Blood glucose level (BGL) is routinely assessed by paramedics in the out-of-hospital setting. Most commonly, BGL is measured using a blood sample of capillary origin analyzed by a hand-held, point-of-care glucometer. In some clinical circumstances, the capillary sample may be replaced by blood of venous origin. Given most point-of-care glucometers are engineered to analyze capillary blood samples, the use of venous blood instead of capillary may lead to inaccurate or misleading measurements.
Hypothesis/Problem:
The aim of this prospective study was to compare mean difference in BGL between venous and capillary blood from healthy volunteers when measured using a capillary-based, hand-held, point-of-care glucometer.
Methods:
Using a prospective observational comparison design, 36 healthy participants provided paired samples of blood, one venous and the other capillary, taken near simultaneously. The BGL values were similar between the two groups. The capillary group had a range of 4.3mmol/l, with the lowest value being 4.4mmol/l and 8.7mmol/l the highest. The venous group had a range of 2.7mmol/l, with the lowest value being 4.1mmol/l and 7.0mmol/l the highest.

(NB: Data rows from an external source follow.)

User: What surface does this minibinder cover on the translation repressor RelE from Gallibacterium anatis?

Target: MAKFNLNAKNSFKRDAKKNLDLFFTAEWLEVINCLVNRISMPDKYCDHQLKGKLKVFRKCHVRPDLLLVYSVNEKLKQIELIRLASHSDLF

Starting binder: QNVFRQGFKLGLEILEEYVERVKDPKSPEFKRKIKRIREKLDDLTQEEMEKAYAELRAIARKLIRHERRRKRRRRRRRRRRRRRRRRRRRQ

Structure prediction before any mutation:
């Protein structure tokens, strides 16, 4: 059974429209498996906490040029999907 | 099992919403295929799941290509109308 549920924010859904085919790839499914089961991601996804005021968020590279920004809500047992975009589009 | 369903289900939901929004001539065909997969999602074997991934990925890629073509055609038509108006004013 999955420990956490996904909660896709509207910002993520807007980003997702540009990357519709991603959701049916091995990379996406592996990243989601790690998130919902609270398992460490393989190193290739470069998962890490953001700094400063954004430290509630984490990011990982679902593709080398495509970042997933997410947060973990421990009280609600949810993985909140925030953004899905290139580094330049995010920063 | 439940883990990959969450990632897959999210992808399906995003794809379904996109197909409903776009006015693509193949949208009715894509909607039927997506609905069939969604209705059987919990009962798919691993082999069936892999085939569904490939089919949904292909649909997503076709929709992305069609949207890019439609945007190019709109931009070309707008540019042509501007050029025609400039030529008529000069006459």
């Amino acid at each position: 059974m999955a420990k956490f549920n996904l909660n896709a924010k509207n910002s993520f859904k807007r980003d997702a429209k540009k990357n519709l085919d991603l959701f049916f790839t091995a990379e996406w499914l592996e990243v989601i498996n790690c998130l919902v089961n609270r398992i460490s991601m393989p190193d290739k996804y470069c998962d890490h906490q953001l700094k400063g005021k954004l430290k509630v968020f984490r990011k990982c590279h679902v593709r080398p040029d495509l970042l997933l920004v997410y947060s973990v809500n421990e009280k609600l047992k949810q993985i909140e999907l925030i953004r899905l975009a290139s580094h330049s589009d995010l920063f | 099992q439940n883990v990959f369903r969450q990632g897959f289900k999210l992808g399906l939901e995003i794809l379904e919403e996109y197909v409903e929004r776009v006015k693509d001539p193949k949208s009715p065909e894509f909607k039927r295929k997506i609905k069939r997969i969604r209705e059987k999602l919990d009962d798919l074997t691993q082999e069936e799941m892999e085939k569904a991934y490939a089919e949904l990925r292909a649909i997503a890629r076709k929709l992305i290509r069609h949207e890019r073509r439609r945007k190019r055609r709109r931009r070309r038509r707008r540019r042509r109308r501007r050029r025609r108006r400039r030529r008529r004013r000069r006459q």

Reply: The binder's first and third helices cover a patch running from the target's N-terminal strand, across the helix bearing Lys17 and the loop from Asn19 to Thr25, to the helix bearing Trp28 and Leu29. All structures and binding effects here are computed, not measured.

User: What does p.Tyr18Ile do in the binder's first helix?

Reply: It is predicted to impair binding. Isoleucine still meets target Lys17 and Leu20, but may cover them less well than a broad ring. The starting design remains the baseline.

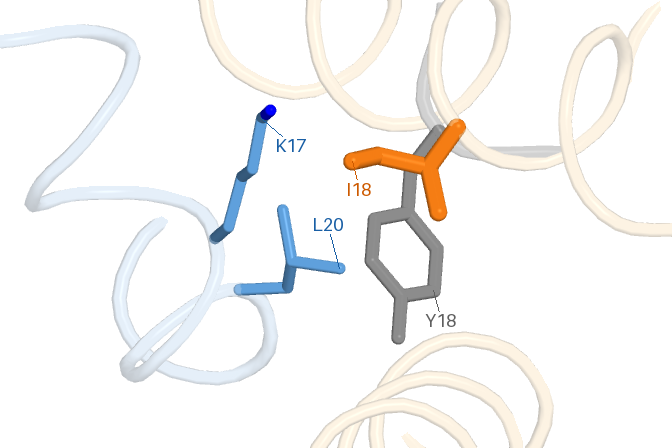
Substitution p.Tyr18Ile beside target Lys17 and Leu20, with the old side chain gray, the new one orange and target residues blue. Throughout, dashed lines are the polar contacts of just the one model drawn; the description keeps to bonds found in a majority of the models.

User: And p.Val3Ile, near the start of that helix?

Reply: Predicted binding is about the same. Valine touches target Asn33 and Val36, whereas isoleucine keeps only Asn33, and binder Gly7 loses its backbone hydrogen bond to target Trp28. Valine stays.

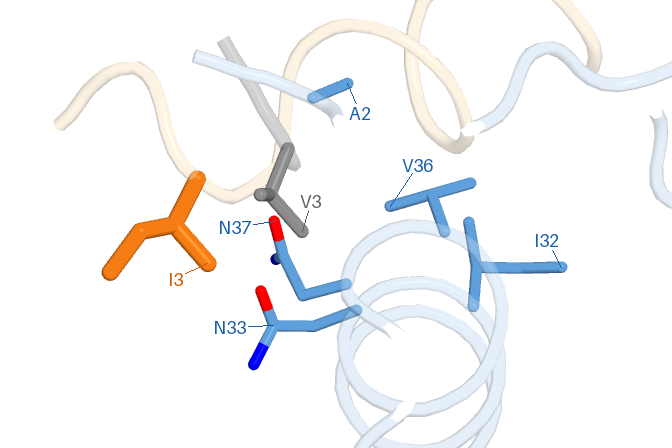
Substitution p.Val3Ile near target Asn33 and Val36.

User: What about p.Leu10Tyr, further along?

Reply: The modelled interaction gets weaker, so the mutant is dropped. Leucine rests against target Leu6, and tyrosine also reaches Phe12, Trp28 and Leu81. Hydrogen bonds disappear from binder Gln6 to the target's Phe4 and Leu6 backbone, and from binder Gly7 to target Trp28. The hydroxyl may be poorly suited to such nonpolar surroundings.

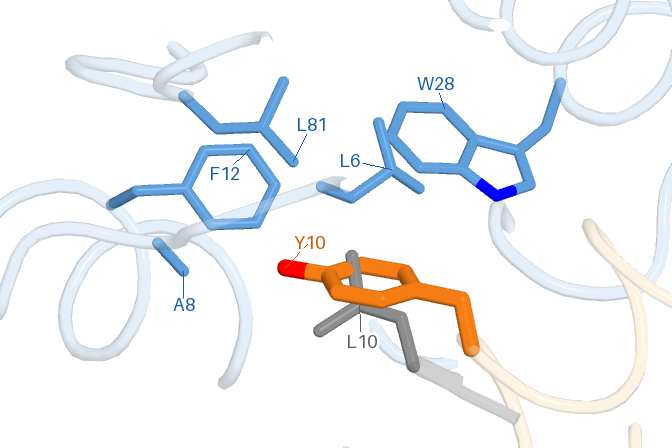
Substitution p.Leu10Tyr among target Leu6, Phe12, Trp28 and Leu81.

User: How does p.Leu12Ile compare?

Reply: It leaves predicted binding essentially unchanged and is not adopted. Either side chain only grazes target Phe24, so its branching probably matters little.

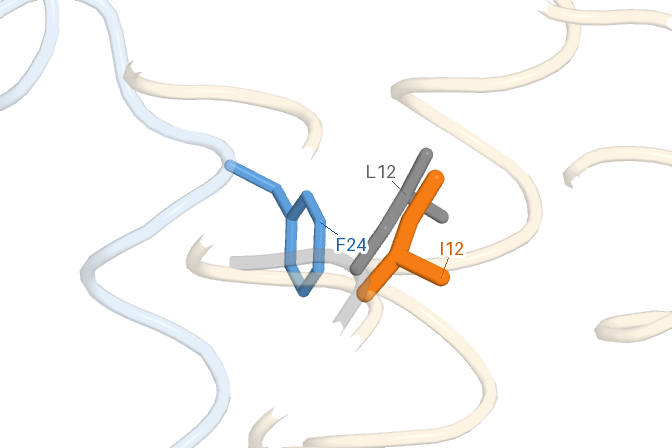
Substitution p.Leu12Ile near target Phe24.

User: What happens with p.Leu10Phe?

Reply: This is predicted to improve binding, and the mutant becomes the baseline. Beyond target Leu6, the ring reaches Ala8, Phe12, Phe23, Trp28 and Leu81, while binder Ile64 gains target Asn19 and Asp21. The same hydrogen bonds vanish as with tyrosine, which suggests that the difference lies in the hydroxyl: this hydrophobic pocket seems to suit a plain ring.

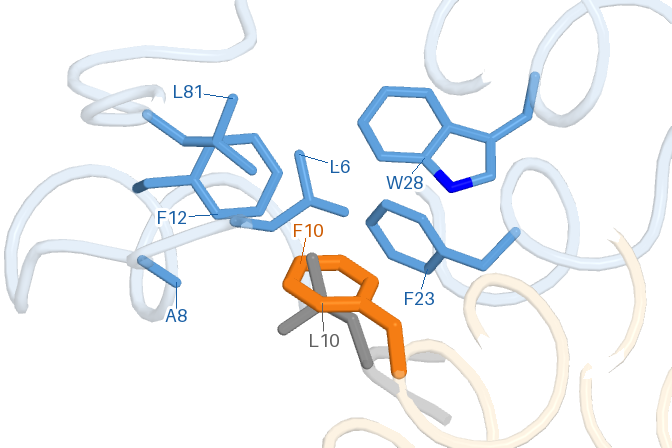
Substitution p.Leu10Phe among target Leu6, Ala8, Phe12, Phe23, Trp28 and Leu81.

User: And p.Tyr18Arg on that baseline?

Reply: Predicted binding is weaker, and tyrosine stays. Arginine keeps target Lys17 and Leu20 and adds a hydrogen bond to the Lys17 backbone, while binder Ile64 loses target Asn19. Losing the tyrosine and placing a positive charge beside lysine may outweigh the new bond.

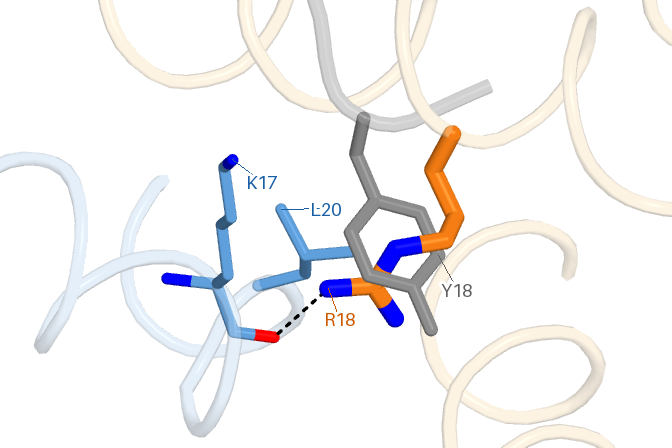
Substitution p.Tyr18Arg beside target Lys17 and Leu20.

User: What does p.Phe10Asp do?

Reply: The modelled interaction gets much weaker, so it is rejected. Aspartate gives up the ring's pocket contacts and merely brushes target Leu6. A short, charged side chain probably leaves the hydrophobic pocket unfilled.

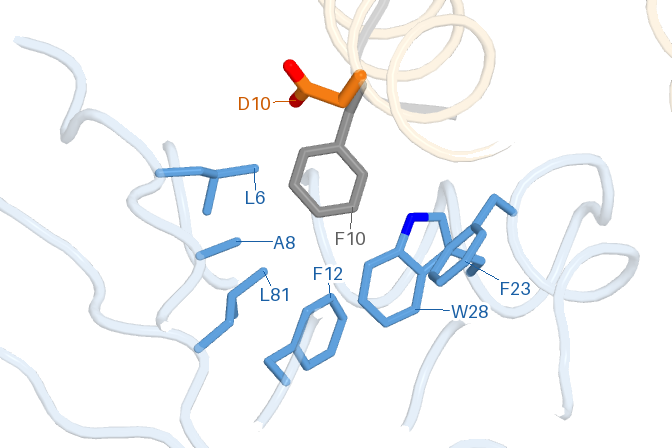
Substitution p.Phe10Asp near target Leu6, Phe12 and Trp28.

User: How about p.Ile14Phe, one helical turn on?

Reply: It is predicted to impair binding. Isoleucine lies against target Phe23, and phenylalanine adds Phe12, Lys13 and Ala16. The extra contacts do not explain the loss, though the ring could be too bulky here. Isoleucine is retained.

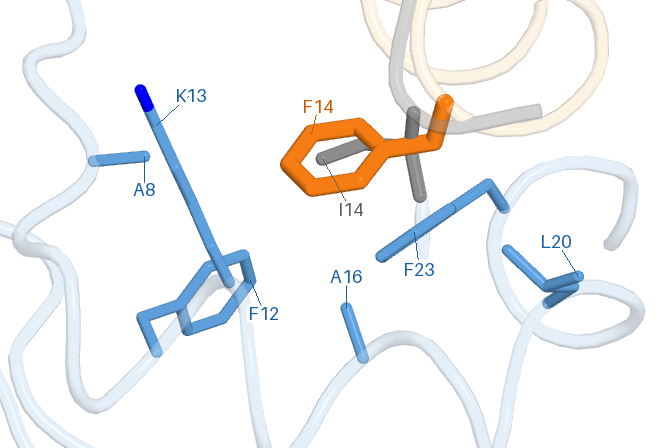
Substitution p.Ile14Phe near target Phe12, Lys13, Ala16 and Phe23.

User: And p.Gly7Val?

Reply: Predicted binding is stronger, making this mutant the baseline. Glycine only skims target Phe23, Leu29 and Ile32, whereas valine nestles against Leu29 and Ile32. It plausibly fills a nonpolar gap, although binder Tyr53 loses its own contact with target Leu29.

For the primary research question, the mean BGL for the venous sample group was 5.3mmol/l (SD = 0.6), compared to 5.6mmol/l (SD = 0.8) for the capillary group. This represented a statistically significant difference of 0.3mmol/l (P = .04), but it did not reach the a priori established point of clinical significance (1.0mmol/l). Pearson’s correlation coefficient for capillary versus venous indicated moderate correlation (r = 0.42).
Conclusion:
In healthy, non-fasted people in a non-clinical setting, a statistically significant, but not clinically significant, difference was found between venous- and capillary-derived BGL when measured using a point-of-care, capillary-based glucometer. Correlation between the two was moderate. In this context, using venous samples in a capillary-based glucometer is reasonable providing the venous sample can be gathered without exposure of the clinician to risk of needle-stick injury. In clinical settings where physiological derangement or acute illness is present, capillary sampling would remain the optimal approach.